Shutter Island ne se dépare pas du climat pesant qui entoure l’oeuvre de l’auteur, décrivant l’enquête de deux Marshals américains dans les années 50. Amenés à se rendre sur Shutter Island, île paria où se dresse un hôpital psychiatrique, pour enquêter sur une disparition, les deux hommes vont découvrir certaines choses qui dépassent l’entendement…

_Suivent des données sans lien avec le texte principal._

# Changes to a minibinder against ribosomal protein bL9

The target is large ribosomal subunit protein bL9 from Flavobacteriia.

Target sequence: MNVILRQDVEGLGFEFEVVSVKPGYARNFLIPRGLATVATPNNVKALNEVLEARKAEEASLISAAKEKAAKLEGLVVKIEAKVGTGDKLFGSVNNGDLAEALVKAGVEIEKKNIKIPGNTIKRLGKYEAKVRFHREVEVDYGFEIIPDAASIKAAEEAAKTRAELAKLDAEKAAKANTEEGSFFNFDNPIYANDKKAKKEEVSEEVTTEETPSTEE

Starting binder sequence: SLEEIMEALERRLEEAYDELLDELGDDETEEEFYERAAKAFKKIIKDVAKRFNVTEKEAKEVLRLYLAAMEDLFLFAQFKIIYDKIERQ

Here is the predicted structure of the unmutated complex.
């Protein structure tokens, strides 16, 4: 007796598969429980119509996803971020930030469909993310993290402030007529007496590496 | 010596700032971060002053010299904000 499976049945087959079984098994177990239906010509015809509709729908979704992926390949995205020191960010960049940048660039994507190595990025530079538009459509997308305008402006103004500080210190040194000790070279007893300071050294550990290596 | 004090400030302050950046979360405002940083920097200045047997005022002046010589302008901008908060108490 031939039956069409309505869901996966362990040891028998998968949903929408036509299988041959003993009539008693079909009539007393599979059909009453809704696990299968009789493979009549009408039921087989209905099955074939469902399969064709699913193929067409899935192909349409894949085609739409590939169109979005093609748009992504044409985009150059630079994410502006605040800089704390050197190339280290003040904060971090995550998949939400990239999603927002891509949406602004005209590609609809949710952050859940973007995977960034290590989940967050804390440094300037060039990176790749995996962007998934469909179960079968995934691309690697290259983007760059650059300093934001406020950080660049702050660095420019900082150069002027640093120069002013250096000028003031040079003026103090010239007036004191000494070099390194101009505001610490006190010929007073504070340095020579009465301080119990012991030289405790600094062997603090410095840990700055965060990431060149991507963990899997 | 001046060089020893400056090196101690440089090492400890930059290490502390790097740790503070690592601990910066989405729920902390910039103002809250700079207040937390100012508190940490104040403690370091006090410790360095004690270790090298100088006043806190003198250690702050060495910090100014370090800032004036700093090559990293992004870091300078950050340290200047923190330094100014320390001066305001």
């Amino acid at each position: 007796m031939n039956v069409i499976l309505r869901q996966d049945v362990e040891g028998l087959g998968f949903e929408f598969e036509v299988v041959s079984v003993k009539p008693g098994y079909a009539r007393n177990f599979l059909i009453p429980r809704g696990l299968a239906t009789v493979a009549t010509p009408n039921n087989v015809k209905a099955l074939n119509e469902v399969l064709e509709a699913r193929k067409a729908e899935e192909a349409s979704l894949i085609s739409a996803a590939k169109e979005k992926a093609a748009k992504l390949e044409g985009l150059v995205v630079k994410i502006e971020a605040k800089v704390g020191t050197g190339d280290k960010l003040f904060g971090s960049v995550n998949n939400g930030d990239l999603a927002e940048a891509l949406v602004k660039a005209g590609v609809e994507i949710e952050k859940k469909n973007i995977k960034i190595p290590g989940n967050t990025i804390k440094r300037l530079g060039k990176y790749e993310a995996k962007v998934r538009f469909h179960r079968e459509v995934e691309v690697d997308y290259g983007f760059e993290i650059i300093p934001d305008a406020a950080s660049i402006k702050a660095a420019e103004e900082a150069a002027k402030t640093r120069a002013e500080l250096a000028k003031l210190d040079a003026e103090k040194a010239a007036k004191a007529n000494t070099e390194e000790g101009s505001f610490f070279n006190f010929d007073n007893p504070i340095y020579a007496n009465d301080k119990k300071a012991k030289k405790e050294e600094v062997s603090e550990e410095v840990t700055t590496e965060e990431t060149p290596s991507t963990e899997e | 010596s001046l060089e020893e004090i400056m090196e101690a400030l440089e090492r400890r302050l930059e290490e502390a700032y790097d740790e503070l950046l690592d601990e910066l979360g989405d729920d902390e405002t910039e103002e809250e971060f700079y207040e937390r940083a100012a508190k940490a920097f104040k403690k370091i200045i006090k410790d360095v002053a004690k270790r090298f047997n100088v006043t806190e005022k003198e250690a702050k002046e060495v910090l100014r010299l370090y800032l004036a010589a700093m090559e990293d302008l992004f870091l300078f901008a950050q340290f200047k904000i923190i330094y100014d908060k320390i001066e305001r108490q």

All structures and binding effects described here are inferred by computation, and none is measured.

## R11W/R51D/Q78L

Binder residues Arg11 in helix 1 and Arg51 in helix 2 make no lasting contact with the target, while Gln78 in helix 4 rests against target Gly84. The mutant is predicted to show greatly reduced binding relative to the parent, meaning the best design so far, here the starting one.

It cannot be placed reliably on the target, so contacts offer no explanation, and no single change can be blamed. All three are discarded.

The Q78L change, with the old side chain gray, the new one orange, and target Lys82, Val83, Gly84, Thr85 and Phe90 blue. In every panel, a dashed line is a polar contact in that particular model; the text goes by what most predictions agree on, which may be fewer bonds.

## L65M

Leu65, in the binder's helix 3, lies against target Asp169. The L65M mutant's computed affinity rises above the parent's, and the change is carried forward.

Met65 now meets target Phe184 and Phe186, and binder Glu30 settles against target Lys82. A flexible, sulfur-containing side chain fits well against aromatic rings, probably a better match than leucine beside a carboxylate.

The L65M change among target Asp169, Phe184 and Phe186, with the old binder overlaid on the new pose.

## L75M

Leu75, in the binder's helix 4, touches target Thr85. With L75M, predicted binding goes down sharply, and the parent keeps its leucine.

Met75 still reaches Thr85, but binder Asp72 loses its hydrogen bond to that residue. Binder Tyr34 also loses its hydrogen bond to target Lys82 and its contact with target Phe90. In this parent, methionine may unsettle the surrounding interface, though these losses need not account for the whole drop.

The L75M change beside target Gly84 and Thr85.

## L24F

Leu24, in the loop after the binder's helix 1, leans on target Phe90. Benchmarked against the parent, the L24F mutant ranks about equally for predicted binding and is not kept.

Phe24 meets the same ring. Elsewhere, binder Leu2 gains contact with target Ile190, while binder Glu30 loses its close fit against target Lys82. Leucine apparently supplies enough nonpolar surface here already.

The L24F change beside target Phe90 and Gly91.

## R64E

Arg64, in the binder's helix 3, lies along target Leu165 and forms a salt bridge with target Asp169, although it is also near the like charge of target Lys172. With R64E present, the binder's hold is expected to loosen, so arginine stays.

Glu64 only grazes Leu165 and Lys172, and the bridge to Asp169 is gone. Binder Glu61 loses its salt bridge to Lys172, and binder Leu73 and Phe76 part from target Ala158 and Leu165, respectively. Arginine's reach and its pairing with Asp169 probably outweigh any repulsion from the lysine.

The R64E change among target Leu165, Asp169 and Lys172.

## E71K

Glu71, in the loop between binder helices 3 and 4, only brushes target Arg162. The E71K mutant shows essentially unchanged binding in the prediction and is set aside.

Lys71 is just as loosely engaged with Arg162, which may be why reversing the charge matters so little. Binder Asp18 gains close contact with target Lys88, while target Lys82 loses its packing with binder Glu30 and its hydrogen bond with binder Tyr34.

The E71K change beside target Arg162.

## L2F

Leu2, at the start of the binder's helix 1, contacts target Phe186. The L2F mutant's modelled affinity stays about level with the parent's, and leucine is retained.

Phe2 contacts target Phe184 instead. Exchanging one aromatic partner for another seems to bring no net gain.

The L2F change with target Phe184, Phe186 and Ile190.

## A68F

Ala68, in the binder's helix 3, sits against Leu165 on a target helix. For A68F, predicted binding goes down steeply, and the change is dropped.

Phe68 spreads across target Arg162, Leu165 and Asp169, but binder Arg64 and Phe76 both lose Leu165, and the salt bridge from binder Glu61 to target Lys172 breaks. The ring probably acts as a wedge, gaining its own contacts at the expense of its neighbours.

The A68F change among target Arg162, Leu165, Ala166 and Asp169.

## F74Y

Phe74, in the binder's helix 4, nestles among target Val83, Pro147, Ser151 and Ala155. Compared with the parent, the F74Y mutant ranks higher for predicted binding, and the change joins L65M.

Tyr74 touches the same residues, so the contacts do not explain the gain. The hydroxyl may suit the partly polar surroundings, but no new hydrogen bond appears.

Tout au long du film, Scorsese maintient cette ambiance pesante, sans recourir au moindre artifice, tout en le marquant de son style très personnel. Rendant hommage aux cadres hitchcockiens dans cette île qui évoque l’île aux corbeaux des Oiseaux, il s’attache aux turpitudes du héros (incarné par un Leonardo DiCaprio, qui se bonifie avec le temps) qui ne vous lâcheront
pas. C’est même à cela que l’on reconnaît un grand film. J.B
Shutter Island. Film américain de Martin Scorsese. Avec Leonardo DiCaprio, Mark Ruffalo, Ben Kingsley. Durée : 2h17.
dimanche 21 février 2010
Lovely Bones : la critique
La vie de la famille Salmon va basculer le jour où la jeune Susie, disparaît sans laisser de traces. Son père refuse d’admettre son décès. Dans un bourg en apparence tranquille, qui aurait pu commettre l'irréparable ? En réalité prisonnière d'un imaginaire entre la vie et la mort, Susie observe les conséquences de sa disparition et tente d'amener ses proches à découvrir la vérité... Peter Jackson, en grand faiseur de chimères, s'attaque au roman d'Alice Sebold, La nostalgie de l'ange, avec toute la légitimité qu’il a su acquérir au fil de sa filmographie.Le film, comme le roman se construit autour d'un double point de vue. Aux échappées oniriques et chatoyantes de Susie, le réalisateur du Seigneur des Anneaux superpose l'existence des vivants : l’obsession du père et la folie du meurtrier, -dont la révélation de son identité ne constitue pas le noeud de l'intrigue, celle-ci étant dévoilée dès les premières minutes du film-. Jackson oeuvre donc en terrain connu, l'histoire de cette fillette, errant entre le monde des vivants et des morts n'étant pas sans rappeler les mondes imaginaires que se façonnaient ses héroïnes de Créatures célestes. Visuellement le passage d'un univers à l'autre se traduit par l'alternance d' ambiances chatoyantes et sucrées, avec une réalité plus sombre, qui rappelle le travail de Tim Burton sur Big Fish. Mais le conteur Jackson, en hésitant à privilégier réalité et imaginaire sans vraiment en lier les évènements risque de perdre quelques spectateurs en route. Une jolie fable, tissé de métaphores mais qui manque d'un véritable point de vue.
Jonathan Blanchet
Film néo-zélandais de Peter Jackson. Avec Saoirse Ronan, Mark Wahlberg. 2h08.
jeudi 28 janvier 2010
La princesse et la grenouille
Ironiquement, c’est John Lasseter, pilier des studios Pixar et grand manitou des films en 3D (Toy Story) qui a pris les rennes de ce long métrage animé à la force du crayon. Son énergie créatrice n’est sans doute pas étrangère à la réussite du film, hommage à l’âge d’or du studio à la souris. Tout ce qui faisait le sel des grands classiques y trouve sa place (ou presque) : une histoire d’amour, un sorcier machiavélique et une succession de rencontres avec des acolytes toujours plus pittoresques. A quelques détails près : l’héroïne est afro-américaine et le prince a un sacré tempérament machiste. Une petite douceur très actuelle enrobée d’un grand tour de chants qui manque pour sa part d’un peu de souffle, mais dont les accents jazzy dépaysants achèveront de vous transporter.
Jonathan Blanchet
Quand les créateurs de Bambi et de Cendrillon reviennent aux fondamentaux sans tomber dans la désuétude, cela donne La Princesse et la Grenouille, qui a su conserver la fraîcheur de nos premiers frissons cinématographiques. Un vrai et grand Disney.
mercredi 27 janvier 2010
Terreur et frissons donnent un cinéma fantastique

Du 27 au 31 janvier, la commune de Gérardmer accueille la 17e édition de son Festival du film fantastique, qui a rapidement gagné l’estime du métier. John Mc Tiernan (Predator, Die Hard) prend cette année la présidence du jury. Un événement pour un festival de qualité qui met chaque année les bouchées doubles pour attirer les néophytes.